Pero, esa era la realidad que vivían. Y conforme se resignaba una vez más, la Guardiana abrió la puerta del cuarto. Lo que vio le dejó en silencio. Corrió al suyo propio. Corrió al baño, a la cocina, al patio. Sacó su violín de su estuche y comenzó a tocar.
Pero nada funcionó. Nada podía remediar lo que había sucedido. Careta no estaba. Eso no impidió a la joven tocar, llamarle de tantos modos como fuese posible, por toda la ciudad. ¿Por qué tal exabrupto...?
Es que, el joven de cuernos nunca salía sin ella. Y era en la dolosa realización de la verdadera soledad que Myrla recibió por vez primera una dosis de la melancolía de Vanaluz. El dolor no fue menor, y ese día gritó y lloró terriblemente.
¿Por qué...?
¿Por qué él había huído...? ¿Acaso hizo algo mal...? ¿Acaso le lastimó...? ¿Acaso habían hecho algo con él...?

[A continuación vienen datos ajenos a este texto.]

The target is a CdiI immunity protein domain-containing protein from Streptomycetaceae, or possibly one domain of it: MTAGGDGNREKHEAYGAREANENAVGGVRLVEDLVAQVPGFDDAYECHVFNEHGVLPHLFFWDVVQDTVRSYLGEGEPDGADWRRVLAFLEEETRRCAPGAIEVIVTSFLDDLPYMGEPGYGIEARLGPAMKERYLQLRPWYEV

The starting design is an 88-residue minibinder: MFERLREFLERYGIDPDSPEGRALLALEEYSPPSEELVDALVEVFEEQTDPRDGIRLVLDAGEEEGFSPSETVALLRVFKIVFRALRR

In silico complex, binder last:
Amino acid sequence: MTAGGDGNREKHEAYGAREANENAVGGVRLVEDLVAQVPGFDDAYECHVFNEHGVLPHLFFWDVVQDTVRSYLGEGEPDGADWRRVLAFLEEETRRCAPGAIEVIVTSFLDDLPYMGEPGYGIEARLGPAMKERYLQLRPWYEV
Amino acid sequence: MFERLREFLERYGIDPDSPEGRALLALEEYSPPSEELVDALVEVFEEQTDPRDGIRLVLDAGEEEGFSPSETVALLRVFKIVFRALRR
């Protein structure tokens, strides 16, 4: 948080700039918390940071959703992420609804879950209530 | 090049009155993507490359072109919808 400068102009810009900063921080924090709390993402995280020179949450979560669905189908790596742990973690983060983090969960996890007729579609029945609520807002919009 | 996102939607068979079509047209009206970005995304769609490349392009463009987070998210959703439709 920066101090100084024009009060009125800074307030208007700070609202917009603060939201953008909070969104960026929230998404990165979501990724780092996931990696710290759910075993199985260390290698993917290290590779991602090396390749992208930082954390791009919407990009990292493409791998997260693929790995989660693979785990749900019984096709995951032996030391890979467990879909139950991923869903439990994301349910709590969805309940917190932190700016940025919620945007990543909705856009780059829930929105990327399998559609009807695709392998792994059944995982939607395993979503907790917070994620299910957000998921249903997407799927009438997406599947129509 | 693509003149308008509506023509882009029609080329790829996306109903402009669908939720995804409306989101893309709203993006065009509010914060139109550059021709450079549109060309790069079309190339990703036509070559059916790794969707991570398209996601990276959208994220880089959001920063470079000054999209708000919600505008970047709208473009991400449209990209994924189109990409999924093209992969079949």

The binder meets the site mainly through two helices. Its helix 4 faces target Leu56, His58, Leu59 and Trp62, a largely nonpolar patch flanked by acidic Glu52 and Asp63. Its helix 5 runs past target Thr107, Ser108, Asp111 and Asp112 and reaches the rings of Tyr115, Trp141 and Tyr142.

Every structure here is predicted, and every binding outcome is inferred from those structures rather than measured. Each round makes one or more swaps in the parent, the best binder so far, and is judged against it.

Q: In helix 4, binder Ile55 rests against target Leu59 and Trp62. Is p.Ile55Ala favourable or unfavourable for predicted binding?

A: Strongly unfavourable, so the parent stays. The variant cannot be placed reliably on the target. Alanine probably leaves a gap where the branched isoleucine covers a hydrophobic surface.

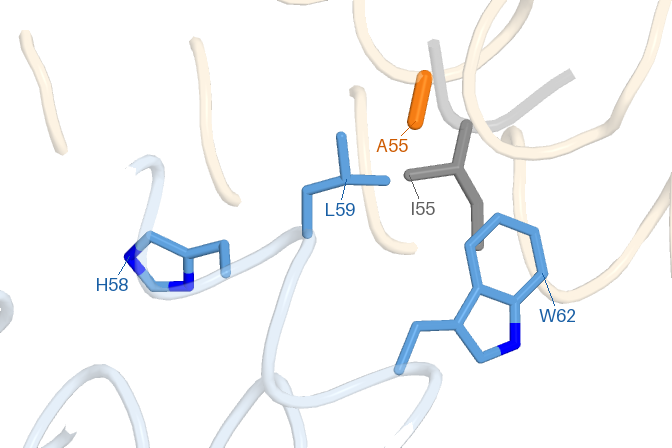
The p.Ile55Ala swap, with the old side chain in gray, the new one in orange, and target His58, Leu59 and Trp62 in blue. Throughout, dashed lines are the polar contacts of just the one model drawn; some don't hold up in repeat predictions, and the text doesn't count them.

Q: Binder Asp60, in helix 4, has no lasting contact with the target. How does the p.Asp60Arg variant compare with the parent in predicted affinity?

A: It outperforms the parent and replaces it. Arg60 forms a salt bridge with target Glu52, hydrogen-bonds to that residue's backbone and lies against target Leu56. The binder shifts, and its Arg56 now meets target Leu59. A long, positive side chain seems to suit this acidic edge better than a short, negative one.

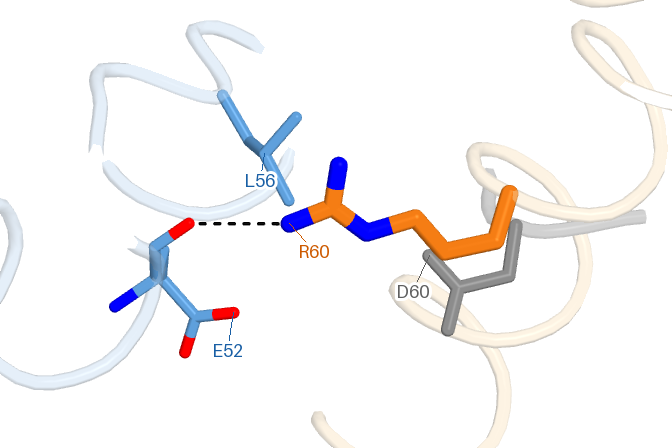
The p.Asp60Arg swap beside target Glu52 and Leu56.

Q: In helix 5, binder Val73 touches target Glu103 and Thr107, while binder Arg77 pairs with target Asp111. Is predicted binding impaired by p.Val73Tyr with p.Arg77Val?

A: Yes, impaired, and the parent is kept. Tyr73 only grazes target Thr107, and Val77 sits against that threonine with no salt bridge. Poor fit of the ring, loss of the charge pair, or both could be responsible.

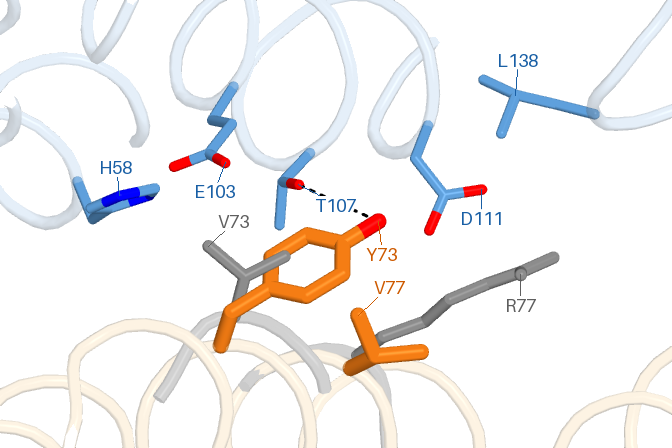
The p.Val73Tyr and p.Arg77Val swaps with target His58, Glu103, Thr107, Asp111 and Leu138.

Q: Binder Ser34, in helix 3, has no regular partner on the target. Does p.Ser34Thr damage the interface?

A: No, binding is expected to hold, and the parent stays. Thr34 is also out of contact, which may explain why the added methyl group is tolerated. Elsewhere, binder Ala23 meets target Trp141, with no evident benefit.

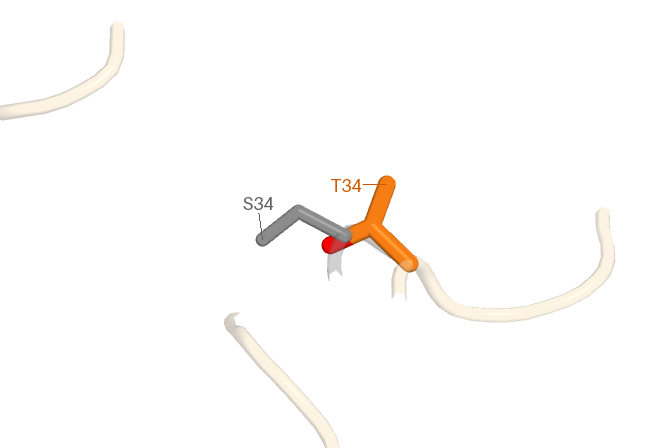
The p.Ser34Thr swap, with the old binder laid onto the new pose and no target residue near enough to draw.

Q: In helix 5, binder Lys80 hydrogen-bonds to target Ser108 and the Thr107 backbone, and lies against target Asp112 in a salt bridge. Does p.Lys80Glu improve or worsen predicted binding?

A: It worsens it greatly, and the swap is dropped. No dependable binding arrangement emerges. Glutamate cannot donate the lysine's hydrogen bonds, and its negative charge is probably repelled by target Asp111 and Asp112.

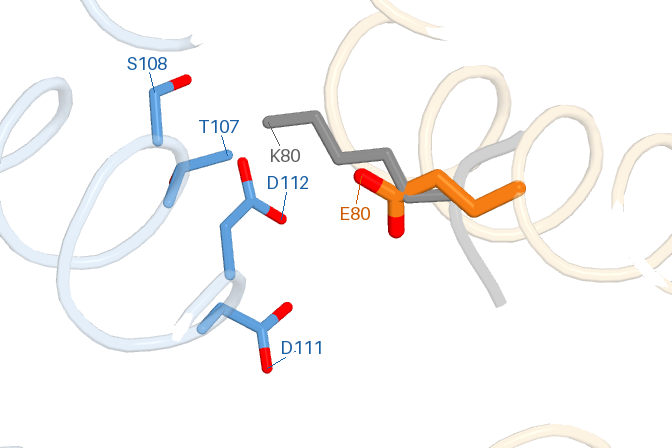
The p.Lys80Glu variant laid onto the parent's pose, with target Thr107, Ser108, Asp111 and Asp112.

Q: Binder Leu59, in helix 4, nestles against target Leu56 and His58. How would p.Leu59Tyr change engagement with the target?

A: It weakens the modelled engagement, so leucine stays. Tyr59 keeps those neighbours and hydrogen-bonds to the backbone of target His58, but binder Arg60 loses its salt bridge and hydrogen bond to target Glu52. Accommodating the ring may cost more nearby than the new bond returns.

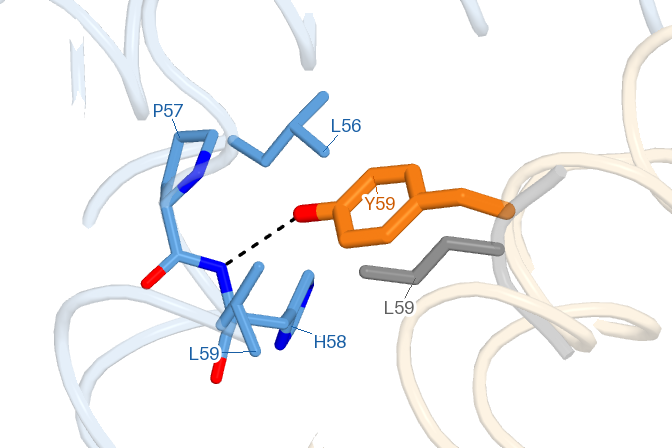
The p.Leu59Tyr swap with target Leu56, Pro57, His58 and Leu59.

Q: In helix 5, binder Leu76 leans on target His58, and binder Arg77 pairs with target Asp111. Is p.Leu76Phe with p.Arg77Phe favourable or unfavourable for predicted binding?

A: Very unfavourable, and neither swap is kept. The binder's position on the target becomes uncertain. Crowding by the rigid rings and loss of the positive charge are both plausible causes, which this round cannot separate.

Por más que lo pensaba, Myrla no tenía respuesta. Se durmió, agotada por la búsqueda, en medio del llanto.
Pero, fuese su psique intentando preservarse, fuese el destino, o fuese la casualidad. Aquella tarde soñaría con algo que nunca había pasado. Bajo la vana luz de las estrellas... En medio de la plaza donde le había visto, por primera vez. - ella, unía sus labios, con ternura y suavidad, a los de él, que le sonreía, calmadamente.
Eventualmente el sueño terminaría. Y pese a todo, ella despertaría con una gran sonrisa. Sin embargo, era evidente.
La Guardiana de la Careta había fallado.